可是一看之下卻發現,身邊空無一人,範學進和周瑩兩人全都不見了蹤影!
彷彿是猜到了他的心思一般,沈七夜淡淡的說道:“別看了,你的狗腿子和你的女人,我已經讓人帶去別的地方審問了。”
沈七夜似笑非笑的說道:“你現在猜一猜,他們兩個人會不會把你賣了,來保全自己?畢竟這件事你才是主謀,他們沒必要替你背鍋的,對吧?”
劉建樹臉色一下子變得蒼白,因為沈七夜一句話正戳中他的心窩。
範學進雖然成天圍著他轉,但說白了也是因為他有錢,跟著他做狗腿有莫大好處。周瑩也是一樣,要是自己沒錢,她恐怕連正眼都不會看自己一眼!
“你就算不承認,也沒關係。我抓你到這裡來,也不是來審案子的。要審案子我直接把你們三個丟進警局就完事了,何必費那麼多功夫。”
劉建樹惶恐的問道:“那......那你想做什麼?”
“很簡單,楚家傑所遭受的罪過,我要你也親身體驗一下!我要讓你知道,什麼叫濃煙滾滾,什麼叫煙熏火燎,什麼叫——窒息!”
說完話,沈七夜看向高海:“高兄弟,麻煩你了。”
高海一點頭,一轉身朝倉庫深處走去。沒多會,他取來了一個很大的密封麻袋。劉建樹隔著老遠,就聞到一股強烈的煙味,時不時的從麻袋裡散發出來。
他的眼睛裡充滿了驚恐,因為他已經知道了沈七夜想要幹嘛了。
“你......你要幹嘛!”
沈七夜淡淡的笑了笑:“沒什麼,麻袋裡只不過是一些點著了的枯枝和木柴而已。你放心,火已經滅了,不會把你燒死的。”

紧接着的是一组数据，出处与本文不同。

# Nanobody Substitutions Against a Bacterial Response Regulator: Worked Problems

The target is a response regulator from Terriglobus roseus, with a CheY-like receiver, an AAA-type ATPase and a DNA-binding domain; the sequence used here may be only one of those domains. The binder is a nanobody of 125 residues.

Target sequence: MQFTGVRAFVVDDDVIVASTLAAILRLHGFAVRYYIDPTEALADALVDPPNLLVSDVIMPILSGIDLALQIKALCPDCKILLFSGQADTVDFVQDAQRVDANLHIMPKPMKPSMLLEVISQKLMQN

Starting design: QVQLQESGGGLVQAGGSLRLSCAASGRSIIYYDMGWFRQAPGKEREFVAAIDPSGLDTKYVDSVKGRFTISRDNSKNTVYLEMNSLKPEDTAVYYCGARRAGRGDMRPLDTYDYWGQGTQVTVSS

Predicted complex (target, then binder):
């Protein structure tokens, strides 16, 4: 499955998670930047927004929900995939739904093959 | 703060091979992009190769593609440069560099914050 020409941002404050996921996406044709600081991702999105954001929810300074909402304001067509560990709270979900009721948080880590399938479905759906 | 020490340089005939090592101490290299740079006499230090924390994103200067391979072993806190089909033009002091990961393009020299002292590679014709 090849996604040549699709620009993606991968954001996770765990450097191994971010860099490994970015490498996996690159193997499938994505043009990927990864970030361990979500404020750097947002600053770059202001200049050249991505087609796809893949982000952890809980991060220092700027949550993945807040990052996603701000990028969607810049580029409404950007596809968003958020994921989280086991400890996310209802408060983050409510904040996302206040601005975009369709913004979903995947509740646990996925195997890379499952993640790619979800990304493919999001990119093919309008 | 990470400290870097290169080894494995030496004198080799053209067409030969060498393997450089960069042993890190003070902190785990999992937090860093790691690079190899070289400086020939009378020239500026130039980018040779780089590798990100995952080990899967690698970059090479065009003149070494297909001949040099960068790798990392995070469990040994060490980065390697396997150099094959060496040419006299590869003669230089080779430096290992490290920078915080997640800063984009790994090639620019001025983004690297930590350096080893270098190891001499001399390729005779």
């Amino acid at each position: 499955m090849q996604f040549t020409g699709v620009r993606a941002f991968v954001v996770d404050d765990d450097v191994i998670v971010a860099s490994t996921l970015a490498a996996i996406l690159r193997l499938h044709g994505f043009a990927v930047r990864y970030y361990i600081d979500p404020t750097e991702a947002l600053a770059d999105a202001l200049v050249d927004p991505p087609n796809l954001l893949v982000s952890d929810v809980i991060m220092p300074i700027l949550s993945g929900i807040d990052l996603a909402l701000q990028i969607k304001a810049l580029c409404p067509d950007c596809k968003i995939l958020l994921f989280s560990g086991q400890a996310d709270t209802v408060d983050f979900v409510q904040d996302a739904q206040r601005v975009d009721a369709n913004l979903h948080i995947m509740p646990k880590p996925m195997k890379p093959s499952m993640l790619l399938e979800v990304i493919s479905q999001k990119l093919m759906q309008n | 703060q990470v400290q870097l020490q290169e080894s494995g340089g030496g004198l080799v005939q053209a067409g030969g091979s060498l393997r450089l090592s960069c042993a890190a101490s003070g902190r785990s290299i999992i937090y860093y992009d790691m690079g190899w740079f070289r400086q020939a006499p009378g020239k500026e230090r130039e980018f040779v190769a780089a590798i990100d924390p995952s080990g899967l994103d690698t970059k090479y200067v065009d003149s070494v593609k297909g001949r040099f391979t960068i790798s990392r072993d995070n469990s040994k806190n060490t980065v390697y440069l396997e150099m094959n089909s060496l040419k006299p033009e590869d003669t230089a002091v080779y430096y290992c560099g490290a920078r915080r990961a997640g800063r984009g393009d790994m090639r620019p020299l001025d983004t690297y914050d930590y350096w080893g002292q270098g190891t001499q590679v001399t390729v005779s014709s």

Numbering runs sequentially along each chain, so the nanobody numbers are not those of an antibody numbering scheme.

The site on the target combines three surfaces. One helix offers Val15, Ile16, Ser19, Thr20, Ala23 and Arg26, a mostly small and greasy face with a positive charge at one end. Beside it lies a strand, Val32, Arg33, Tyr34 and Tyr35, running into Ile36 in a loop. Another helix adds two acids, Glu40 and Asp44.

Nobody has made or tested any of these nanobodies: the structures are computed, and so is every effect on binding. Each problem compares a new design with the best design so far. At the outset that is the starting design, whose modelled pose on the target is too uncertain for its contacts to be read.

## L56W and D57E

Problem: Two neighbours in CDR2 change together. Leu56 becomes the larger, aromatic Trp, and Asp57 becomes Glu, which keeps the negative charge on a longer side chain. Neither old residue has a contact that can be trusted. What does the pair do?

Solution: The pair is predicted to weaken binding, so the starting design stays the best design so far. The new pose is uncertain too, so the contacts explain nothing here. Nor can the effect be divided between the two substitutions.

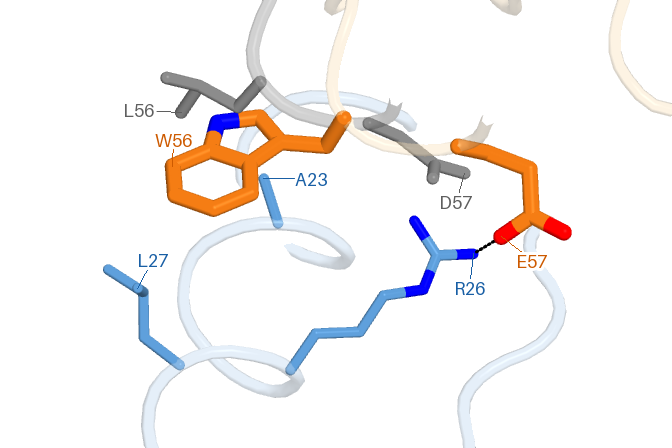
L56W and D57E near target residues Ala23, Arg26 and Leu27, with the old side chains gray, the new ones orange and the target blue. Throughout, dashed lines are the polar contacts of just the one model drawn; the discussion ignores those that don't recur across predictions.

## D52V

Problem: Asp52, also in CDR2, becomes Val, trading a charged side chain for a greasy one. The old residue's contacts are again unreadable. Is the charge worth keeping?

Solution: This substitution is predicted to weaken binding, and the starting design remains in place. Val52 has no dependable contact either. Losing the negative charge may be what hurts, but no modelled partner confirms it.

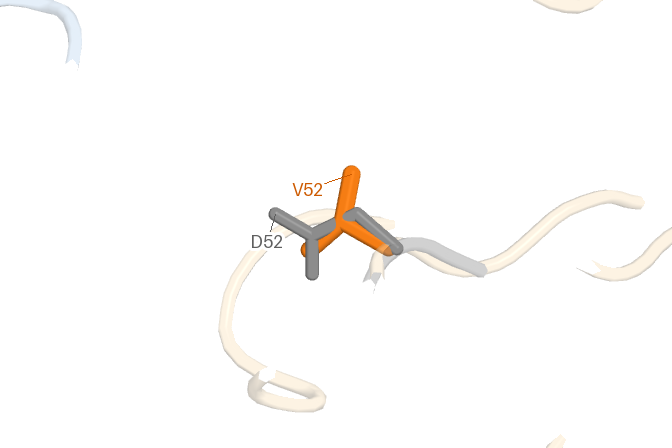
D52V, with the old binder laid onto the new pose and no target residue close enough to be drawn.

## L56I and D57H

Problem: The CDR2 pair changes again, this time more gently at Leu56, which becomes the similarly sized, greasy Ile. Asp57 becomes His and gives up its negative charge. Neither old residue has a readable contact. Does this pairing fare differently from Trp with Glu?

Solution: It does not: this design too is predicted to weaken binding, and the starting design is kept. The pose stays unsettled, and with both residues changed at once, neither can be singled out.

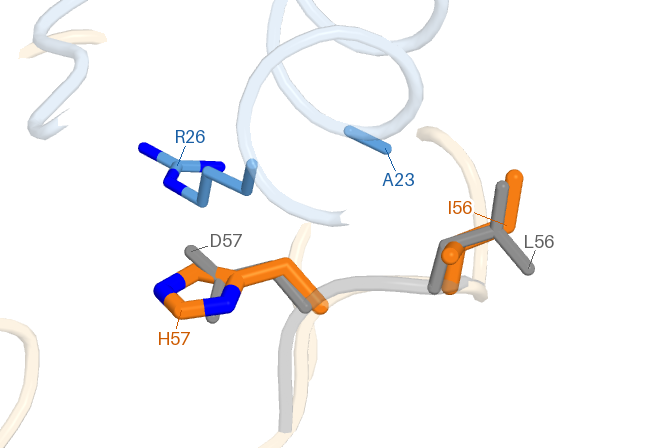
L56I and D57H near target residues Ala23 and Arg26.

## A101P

說話間,高海已經走到劉建樹身邊,他開啟麻袋口,然後抓起劉建樹的腦袋,就要往塞進麻袋裡。
劉建樹被煙燻得眼睛都睜不開了,他大聲說道:“沈七夜,你......你這是謀殺!我要是死了,我爸絕對不會放過你的!”
“你爸?”沈七夜冷笑一聲,“他算個什麼東西!就算你爸在我面前,我想要教訓你,他也不敢有半句話!”

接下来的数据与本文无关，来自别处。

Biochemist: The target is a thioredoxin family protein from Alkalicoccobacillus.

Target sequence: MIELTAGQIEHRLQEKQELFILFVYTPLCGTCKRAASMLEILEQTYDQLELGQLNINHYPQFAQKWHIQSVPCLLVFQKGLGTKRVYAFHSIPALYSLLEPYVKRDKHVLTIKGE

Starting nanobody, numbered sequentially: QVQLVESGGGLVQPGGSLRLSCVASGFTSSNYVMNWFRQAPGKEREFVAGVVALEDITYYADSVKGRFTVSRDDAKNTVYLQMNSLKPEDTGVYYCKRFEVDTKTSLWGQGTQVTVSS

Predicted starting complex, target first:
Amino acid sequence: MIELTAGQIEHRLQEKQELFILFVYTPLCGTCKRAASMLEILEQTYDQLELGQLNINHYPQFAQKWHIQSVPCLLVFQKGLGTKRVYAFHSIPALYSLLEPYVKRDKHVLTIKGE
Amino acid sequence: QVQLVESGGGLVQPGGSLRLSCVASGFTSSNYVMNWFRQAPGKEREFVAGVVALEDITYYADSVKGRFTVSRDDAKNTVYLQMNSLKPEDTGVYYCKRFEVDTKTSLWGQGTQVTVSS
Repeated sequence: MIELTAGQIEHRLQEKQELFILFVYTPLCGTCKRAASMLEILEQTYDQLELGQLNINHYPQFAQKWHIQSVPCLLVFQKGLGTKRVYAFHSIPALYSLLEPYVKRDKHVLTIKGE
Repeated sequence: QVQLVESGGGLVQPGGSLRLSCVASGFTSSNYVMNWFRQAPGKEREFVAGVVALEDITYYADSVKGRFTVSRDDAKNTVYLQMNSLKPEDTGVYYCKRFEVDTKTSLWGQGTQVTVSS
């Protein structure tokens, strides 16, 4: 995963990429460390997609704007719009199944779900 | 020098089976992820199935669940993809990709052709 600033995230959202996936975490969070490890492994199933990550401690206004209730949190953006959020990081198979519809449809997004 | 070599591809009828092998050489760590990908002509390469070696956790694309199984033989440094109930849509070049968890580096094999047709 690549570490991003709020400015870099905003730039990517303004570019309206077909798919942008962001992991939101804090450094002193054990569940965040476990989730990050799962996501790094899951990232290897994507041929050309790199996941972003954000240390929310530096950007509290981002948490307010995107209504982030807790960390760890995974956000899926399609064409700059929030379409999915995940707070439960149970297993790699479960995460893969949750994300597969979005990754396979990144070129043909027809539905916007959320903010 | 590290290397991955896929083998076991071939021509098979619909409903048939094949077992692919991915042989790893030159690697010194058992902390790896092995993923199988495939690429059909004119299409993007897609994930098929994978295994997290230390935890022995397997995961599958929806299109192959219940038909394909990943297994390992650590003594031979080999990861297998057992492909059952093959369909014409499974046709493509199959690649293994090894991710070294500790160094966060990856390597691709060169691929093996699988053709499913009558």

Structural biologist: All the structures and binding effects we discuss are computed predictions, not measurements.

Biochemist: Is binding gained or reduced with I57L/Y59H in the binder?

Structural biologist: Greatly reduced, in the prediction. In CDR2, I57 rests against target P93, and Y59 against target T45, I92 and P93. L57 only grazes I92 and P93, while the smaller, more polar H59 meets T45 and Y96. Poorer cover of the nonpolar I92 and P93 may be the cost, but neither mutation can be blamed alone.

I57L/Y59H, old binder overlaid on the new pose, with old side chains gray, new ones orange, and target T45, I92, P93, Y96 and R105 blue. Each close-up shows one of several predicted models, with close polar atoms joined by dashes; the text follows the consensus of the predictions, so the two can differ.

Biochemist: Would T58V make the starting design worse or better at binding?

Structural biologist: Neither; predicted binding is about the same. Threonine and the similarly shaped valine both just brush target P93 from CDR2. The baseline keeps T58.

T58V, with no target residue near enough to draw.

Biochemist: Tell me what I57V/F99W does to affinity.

沈七夜朝高海使了個眼色,高海手上加大力度,強行把劉建樹的腦袋塞進麻袋,並且把袋口給紮緊。
劉建樹腦袋被塞進麻袋,剛想喘口氣,就只感覺一陣濃煙被吸入肺裡。他趕緊屏住呼吸,阻止濃煙進肺。
不過憋了沒多久,他就感覺自己要窒息了。於是在本能的驅使下,他只能重新張開嘴呼吸。可是剛吸了一口氣,他就被嗆得劇烈咳嗽起來。
越是咳嗽,那滾滾濃煙就越是往肺裡面鑽。濃煙進入肺部,又讓他不停咳嗽。
短短不到一分鐘的時間,劉建樹感覺自己快要死了。他不能喘氣,因為一喘氣就要咳嗽。可是不喘氣,又會因為缺氧而感覺異常難受。
這種滋味,簡直比死還難受!
就在劉建樹快失去意識的時候,沈七夜朝高海揮了揮手,高海把劉建樹的腦袋,從麻袋裡揪了出來。
劉建樹終於能呼吸道新鮮空氣,他大口大口的喘氣,真有一種死而復生的感覺。
“怎麼樣,窒息的滋味,不好受吧?”沈七夜冷冷的說道。